WHAT YOU HAVE TO DO: In the records below, find the lines that include "blamed" and copy each.

EXTRACTED INFORMATION START

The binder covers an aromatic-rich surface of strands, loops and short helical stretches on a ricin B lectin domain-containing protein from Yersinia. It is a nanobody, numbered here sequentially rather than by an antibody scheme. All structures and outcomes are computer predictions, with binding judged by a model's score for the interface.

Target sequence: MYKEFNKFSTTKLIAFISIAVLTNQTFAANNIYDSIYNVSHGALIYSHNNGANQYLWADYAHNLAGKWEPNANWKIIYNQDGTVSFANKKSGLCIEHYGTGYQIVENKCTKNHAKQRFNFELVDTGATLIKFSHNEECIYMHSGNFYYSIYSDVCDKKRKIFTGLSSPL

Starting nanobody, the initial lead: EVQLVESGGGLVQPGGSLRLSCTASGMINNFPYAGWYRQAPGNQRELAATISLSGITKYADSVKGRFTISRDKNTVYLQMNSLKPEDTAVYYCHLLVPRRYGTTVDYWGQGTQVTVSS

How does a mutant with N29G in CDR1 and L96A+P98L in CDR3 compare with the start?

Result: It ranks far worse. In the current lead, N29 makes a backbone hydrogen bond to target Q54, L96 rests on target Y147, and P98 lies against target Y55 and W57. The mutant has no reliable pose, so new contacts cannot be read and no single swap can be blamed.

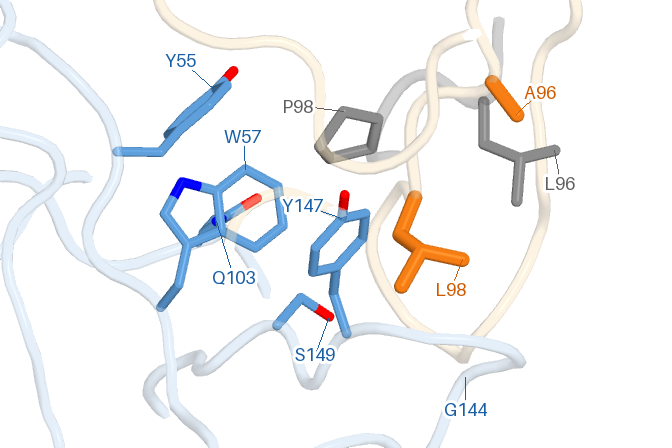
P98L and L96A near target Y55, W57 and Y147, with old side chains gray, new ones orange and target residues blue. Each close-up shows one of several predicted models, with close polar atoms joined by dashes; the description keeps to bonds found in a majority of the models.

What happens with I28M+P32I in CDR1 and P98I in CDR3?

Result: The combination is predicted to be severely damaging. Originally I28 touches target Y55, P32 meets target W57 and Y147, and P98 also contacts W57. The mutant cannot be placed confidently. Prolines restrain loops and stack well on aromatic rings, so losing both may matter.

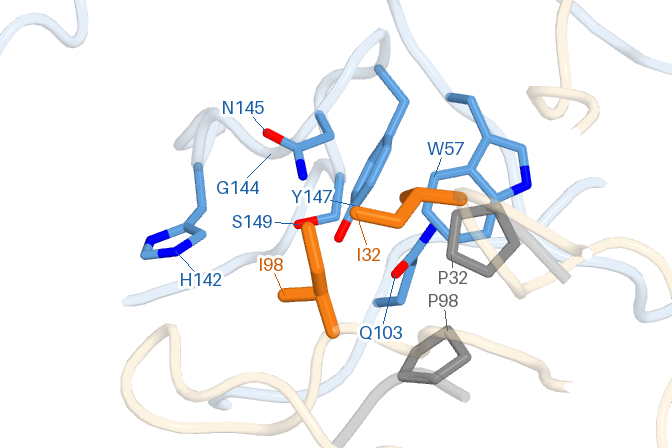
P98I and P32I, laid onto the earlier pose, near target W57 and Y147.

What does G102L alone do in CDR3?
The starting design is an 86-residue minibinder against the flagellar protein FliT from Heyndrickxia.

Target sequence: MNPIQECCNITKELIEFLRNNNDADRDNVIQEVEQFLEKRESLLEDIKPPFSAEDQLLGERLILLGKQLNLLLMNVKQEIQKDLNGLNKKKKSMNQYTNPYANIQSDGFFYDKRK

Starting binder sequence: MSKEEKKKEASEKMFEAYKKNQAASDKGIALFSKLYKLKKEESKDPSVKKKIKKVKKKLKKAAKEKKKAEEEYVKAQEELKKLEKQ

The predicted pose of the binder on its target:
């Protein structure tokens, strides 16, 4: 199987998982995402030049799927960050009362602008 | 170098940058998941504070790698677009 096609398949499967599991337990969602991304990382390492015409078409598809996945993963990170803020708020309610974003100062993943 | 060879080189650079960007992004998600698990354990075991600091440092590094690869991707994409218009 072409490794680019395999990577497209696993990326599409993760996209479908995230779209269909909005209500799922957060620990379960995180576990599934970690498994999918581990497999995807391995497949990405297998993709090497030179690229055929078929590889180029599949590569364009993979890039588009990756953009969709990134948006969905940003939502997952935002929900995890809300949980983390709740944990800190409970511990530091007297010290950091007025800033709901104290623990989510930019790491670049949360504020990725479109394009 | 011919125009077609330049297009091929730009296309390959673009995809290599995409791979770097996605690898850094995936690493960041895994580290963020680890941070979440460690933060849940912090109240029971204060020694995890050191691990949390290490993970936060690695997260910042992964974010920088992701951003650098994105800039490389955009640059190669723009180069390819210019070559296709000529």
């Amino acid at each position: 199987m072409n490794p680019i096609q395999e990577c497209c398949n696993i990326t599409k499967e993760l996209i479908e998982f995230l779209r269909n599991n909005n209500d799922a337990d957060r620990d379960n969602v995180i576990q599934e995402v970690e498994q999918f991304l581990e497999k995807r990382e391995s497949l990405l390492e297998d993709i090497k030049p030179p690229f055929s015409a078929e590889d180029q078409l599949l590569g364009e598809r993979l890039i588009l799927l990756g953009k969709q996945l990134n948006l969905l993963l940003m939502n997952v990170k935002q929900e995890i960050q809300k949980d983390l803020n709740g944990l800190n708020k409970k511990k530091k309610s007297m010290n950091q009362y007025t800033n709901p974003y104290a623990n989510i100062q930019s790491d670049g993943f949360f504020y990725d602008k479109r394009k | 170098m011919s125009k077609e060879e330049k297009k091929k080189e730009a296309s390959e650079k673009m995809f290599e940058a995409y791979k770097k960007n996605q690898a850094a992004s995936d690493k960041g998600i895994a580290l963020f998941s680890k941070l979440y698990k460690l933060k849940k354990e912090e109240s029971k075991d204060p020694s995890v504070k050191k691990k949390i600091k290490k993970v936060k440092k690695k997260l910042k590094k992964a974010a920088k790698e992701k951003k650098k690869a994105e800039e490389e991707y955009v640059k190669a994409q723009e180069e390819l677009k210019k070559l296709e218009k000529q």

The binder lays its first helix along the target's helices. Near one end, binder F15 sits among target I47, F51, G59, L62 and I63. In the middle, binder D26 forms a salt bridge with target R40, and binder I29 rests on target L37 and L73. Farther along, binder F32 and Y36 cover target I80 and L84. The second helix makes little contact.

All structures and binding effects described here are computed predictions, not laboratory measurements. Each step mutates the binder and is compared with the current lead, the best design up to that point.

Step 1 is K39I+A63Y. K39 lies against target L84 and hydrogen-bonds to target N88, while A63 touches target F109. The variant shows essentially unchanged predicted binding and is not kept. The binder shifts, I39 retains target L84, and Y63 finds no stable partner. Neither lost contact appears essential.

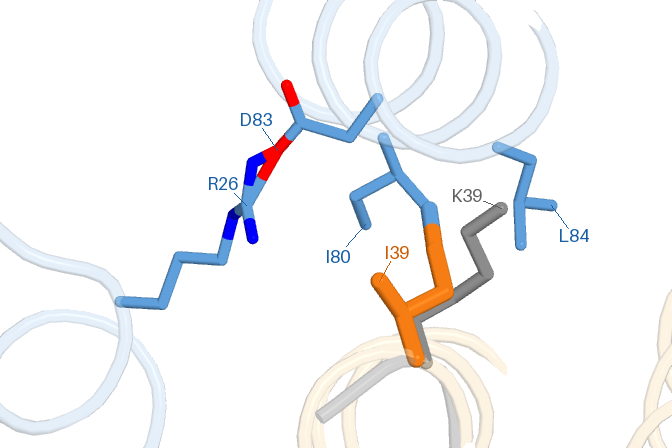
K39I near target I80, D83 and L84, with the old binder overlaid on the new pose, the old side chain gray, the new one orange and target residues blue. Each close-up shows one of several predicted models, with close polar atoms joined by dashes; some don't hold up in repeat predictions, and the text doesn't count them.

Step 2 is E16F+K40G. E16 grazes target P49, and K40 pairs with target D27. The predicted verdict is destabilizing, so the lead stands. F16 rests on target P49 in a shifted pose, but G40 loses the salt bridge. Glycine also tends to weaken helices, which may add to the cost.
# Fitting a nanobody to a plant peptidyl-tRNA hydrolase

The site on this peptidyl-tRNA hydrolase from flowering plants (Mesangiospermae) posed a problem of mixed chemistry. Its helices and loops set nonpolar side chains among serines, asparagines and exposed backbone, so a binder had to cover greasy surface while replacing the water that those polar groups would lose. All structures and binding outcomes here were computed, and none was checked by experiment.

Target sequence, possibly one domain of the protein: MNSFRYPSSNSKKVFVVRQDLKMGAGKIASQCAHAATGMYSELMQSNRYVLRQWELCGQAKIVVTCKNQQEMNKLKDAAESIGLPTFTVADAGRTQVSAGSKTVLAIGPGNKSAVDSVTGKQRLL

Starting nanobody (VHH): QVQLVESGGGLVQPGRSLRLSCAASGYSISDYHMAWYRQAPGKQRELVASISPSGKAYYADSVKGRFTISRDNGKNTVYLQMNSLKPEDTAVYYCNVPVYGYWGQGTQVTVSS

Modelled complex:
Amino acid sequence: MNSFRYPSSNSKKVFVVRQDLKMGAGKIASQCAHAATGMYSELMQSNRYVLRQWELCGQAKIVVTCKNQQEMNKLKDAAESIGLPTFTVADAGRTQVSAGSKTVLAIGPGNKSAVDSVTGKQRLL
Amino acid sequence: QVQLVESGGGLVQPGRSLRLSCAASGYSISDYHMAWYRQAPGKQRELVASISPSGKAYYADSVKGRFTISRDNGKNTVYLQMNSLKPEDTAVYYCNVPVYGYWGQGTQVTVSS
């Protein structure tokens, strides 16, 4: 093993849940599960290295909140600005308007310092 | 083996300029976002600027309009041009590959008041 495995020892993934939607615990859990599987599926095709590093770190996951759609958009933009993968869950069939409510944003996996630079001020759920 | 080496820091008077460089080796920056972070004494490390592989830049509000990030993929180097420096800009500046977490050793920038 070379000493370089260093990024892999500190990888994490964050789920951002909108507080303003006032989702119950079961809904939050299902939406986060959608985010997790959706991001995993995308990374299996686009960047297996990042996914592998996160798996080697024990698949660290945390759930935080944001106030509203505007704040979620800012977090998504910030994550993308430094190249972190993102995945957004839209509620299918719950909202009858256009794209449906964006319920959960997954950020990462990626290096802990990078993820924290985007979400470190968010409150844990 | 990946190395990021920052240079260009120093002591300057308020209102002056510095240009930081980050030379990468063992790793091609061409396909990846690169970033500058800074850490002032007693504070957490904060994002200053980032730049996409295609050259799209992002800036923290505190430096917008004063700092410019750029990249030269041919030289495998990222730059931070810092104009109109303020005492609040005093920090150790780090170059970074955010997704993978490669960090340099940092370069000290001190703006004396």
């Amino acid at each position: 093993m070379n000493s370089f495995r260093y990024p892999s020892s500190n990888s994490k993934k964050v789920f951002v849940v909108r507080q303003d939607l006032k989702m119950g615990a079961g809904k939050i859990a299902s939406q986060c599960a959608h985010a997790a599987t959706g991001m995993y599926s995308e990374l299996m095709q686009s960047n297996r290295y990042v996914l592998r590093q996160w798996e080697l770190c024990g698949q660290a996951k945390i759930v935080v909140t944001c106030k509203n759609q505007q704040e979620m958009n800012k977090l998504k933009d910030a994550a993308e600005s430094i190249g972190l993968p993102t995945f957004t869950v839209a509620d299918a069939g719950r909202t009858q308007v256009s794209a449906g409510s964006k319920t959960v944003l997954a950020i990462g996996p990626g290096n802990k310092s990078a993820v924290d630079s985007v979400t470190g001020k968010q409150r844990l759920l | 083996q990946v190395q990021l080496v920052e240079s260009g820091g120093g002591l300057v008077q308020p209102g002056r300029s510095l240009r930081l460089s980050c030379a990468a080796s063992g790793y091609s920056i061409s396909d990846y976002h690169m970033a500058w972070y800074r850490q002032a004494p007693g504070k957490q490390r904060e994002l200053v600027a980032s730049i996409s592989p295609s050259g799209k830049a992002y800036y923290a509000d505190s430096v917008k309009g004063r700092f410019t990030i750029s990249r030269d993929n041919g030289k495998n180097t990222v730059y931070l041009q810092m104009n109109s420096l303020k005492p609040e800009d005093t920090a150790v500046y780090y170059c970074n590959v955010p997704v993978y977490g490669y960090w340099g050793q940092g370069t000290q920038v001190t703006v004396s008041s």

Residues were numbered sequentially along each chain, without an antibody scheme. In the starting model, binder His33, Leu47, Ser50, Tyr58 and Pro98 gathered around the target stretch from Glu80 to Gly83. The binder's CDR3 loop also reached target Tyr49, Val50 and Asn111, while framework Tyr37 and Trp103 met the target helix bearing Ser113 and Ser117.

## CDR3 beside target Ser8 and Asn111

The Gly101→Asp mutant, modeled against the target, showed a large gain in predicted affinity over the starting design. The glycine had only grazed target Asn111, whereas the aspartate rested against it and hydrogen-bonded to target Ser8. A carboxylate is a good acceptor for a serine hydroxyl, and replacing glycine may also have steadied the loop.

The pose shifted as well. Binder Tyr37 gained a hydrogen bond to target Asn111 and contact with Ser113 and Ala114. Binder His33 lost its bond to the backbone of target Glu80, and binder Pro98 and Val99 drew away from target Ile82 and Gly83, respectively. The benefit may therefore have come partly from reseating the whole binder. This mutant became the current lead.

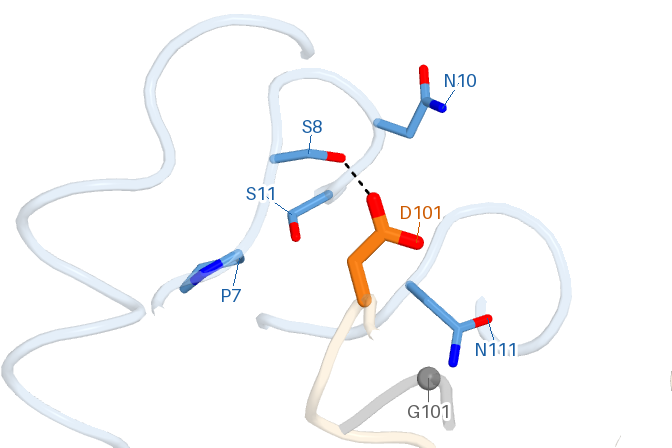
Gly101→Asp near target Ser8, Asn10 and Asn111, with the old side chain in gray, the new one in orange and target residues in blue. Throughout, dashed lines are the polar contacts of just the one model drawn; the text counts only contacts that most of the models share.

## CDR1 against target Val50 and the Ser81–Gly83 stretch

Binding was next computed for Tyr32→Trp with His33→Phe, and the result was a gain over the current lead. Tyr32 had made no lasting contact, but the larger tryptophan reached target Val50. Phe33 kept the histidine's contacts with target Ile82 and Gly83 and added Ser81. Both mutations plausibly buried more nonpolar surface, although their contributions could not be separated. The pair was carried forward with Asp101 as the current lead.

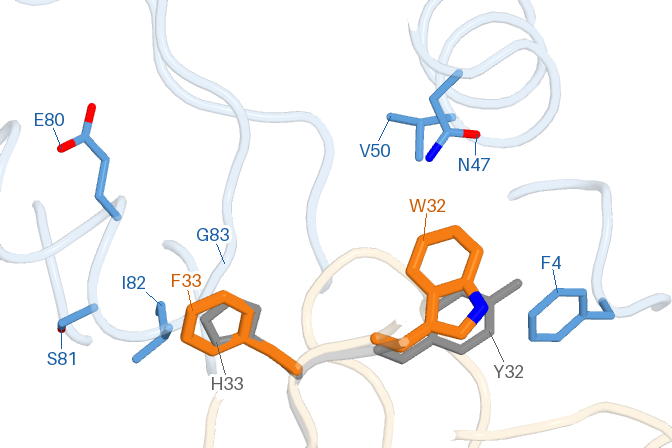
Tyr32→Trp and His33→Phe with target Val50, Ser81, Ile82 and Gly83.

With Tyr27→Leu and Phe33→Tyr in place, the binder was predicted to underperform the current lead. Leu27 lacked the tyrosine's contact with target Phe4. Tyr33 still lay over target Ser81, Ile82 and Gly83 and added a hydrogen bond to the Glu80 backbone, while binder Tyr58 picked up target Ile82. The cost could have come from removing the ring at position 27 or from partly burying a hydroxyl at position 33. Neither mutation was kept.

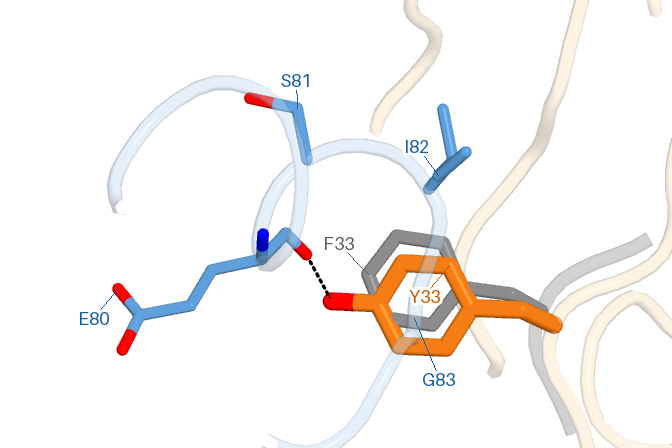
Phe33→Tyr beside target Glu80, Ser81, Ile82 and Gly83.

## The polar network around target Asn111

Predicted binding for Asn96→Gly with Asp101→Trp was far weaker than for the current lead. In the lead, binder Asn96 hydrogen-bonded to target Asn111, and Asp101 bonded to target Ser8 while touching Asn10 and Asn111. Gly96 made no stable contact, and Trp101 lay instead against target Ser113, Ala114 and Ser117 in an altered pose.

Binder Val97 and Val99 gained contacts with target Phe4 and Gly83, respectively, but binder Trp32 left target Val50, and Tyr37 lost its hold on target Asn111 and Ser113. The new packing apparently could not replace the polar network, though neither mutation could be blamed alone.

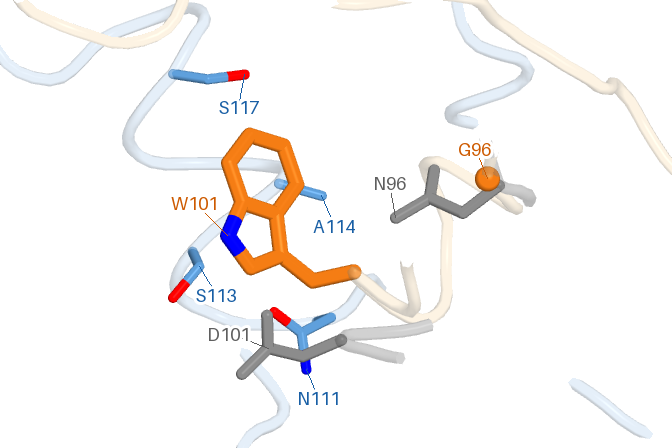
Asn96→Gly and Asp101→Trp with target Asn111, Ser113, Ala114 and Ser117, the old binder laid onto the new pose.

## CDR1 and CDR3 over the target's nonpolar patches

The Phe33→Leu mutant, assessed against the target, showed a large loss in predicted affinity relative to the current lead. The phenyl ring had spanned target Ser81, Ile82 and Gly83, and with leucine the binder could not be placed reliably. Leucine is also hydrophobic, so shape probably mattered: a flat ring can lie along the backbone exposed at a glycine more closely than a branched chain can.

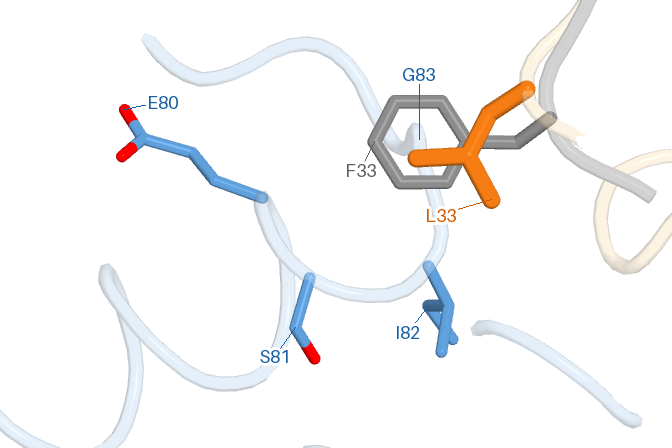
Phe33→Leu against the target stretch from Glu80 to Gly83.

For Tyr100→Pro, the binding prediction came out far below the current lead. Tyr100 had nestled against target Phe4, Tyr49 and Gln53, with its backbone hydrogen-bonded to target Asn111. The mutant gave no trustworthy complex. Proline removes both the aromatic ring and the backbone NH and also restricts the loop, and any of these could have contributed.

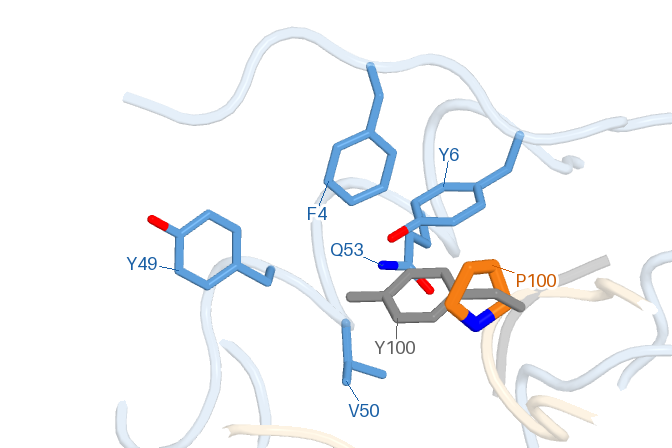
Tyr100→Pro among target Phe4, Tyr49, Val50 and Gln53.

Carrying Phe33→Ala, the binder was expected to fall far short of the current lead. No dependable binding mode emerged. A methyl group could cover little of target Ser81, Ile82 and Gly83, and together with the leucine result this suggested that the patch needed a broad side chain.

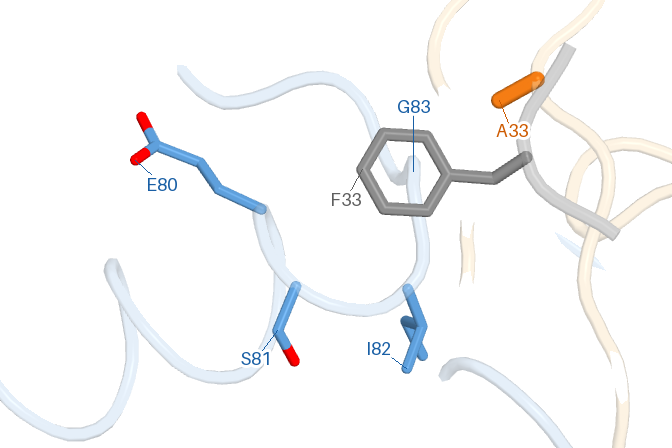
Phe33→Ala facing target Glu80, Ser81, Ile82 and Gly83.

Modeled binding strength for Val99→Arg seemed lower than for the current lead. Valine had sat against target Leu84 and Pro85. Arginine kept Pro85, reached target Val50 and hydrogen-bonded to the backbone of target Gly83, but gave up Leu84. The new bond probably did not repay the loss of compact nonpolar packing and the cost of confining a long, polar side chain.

EXTRACTED INFORMATION END

ANSWER BOX:
Result: It ranks far worse. In the current lead, N29 makes a backbone hydrogen bond to target Q54, L96 rests on target Y147, and P98 lies against target Y55 and W57. The mutant has no reliable pose, so new contacts cannot be read and no single swap can be blamed.
Binder Val97 and Val99 gained contacts with target Phe4 and Gly83, respectively, but binder Trp32 left target Val50, and Tyr37 lost its hold on target Asn111 and Ser113. The new packing apparently could not replace the polar network, though neither mutation could be blamed alone.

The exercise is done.